Secondary in relevance to the historical, climatic, environmental, and cultural importance of the river are the wines and châteaux of the Jardin de la France. The kings and nobility of France built many hundreds of châteaux in the Loire but wine preceded the arrival of the noblesse and has since out-lived them as well.
Diversity abounds in the Loire. The aforementioned Kimmderidgian limestone of Sancerre is also found in Chablis. Chinon, Bourgueil, and Saumur boast the presence of tuffeau, a type of limestone unique to the Loire that has a yellowish tinge and a chalky texture. Savennières has schist, while Muscadet has volcanic, granite, and serpentinite based soils. In addition to geologic diversity, many, grape varieties are grown there too: Cabernet Franc, Chenin Blanc, Sauvignon Blanc, and Melon de Bourgogne are most prevalent, but (to name a few) Pinot Gris, Grolleau, Pinot Noir, Pineau d’Aunis, and Folle Blanche are also planted.

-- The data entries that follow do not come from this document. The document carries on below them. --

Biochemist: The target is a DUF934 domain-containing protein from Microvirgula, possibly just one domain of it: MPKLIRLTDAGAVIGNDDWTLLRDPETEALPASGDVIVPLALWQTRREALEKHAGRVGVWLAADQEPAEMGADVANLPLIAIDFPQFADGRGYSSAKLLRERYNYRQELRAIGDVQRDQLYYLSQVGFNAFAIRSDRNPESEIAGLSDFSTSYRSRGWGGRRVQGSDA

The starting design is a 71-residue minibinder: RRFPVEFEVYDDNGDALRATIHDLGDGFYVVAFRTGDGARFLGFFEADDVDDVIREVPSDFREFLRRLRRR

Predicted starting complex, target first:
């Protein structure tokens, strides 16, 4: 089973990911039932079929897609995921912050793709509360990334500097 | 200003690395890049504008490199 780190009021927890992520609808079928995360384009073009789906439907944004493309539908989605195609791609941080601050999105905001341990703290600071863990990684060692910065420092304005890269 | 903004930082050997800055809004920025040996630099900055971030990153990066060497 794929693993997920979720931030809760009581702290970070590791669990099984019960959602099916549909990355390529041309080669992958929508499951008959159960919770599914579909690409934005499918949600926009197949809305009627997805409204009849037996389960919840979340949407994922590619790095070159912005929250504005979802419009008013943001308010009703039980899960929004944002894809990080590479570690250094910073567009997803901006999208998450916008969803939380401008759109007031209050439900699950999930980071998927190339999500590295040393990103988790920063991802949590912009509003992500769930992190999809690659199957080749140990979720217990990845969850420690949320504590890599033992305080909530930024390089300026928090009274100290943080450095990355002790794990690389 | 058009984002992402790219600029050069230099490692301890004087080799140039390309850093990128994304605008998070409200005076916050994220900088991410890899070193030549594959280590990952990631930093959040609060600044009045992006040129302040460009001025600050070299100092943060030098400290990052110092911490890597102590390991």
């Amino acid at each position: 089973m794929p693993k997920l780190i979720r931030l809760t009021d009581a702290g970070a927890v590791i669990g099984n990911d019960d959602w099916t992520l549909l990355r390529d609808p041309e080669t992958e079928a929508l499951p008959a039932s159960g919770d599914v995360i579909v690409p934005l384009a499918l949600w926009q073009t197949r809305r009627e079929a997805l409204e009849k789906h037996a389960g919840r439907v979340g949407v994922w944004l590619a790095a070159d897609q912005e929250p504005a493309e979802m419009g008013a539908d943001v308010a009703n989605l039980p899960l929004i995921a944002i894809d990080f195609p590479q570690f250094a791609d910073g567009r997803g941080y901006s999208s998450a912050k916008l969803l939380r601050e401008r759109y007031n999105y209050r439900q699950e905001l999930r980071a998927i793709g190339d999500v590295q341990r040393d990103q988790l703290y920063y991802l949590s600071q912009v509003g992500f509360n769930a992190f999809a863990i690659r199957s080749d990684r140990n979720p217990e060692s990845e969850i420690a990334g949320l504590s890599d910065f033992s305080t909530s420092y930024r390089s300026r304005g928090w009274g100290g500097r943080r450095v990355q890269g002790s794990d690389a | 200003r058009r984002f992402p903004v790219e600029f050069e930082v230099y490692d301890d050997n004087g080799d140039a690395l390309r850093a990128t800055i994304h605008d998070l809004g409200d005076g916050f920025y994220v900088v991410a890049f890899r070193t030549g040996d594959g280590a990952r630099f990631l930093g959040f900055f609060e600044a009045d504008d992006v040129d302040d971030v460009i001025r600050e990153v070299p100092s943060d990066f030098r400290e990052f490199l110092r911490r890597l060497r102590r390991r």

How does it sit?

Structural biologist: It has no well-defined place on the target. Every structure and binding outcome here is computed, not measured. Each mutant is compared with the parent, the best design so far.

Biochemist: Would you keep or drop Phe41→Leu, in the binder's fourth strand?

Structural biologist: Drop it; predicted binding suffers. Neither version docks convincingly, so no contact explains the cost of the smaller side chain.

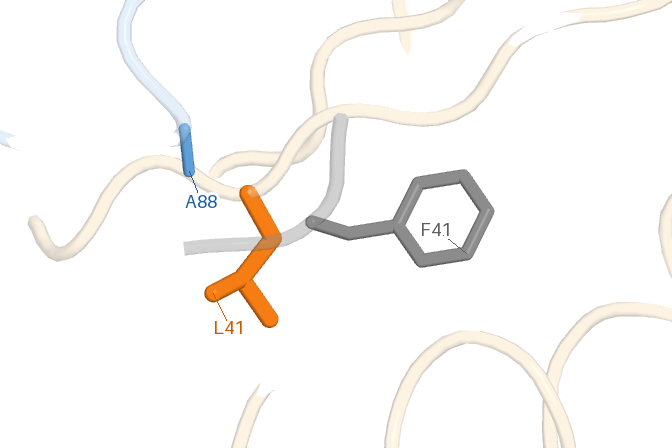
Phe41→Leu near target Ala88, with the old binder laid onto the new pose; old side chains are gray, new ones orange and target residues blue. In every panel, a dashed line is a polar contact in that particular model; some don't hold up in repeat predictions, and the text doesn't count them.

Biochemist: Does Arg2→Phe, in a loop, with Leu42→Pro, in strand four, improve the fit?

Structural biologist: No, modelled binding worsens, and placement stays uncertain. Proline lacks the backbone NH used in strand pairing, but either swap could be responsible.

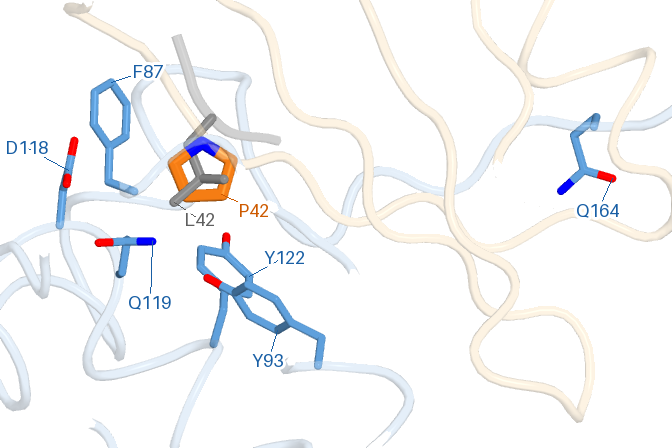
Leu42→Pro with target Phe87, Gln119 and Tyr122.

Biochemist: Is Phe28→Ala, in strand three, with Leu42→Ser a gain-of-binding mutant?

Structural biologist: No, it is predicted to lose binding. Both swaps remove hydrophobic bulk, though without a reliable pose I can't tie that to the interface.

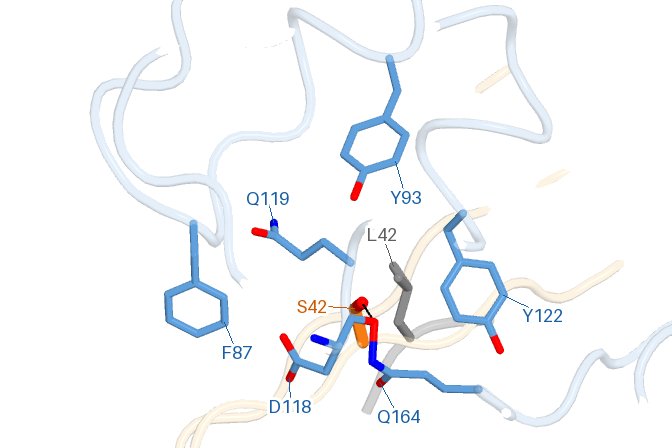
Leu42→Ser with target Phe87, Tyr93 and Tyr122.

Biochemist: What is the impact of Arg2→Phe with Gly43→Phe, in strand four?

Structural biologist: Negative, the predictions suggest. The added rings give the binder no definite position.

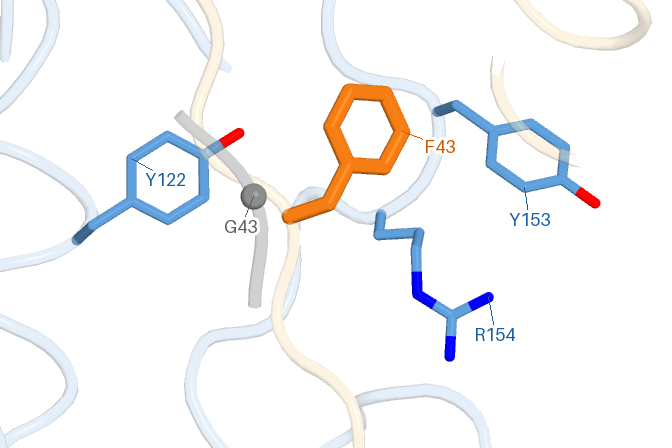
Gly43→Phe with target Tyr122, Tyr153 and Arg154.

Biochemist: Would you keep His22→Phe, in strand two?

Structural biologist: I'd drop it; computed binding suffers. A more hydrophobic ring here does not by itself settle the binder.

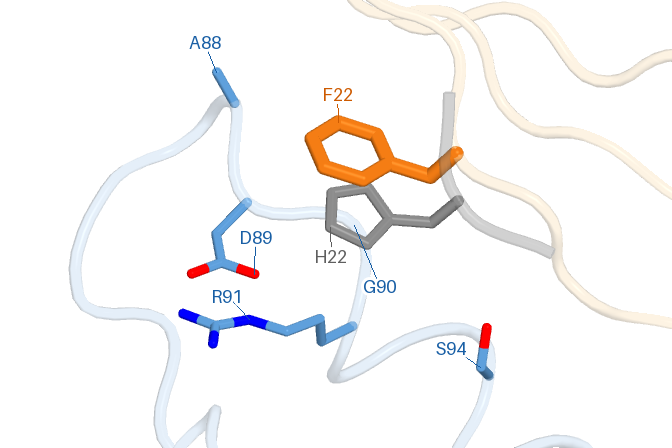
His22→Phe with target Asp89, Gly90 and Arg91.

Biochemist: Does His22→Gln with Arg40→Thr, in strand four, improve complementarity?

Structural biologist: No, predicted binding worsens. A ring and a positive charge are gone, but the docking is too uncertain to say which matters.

These myriad of viticultural influences leads to the high quality production of every type of wine: red, white, rosé, sparkling, and dessert.
Like the Rhône and Provence, some of Kermit’s first imports came from the Loire, most notably the wines of Charles Joguet and Château d’Epiré—two producers who are featured in Kermit’s book Adventures on the Wine Route and with whom we still work today.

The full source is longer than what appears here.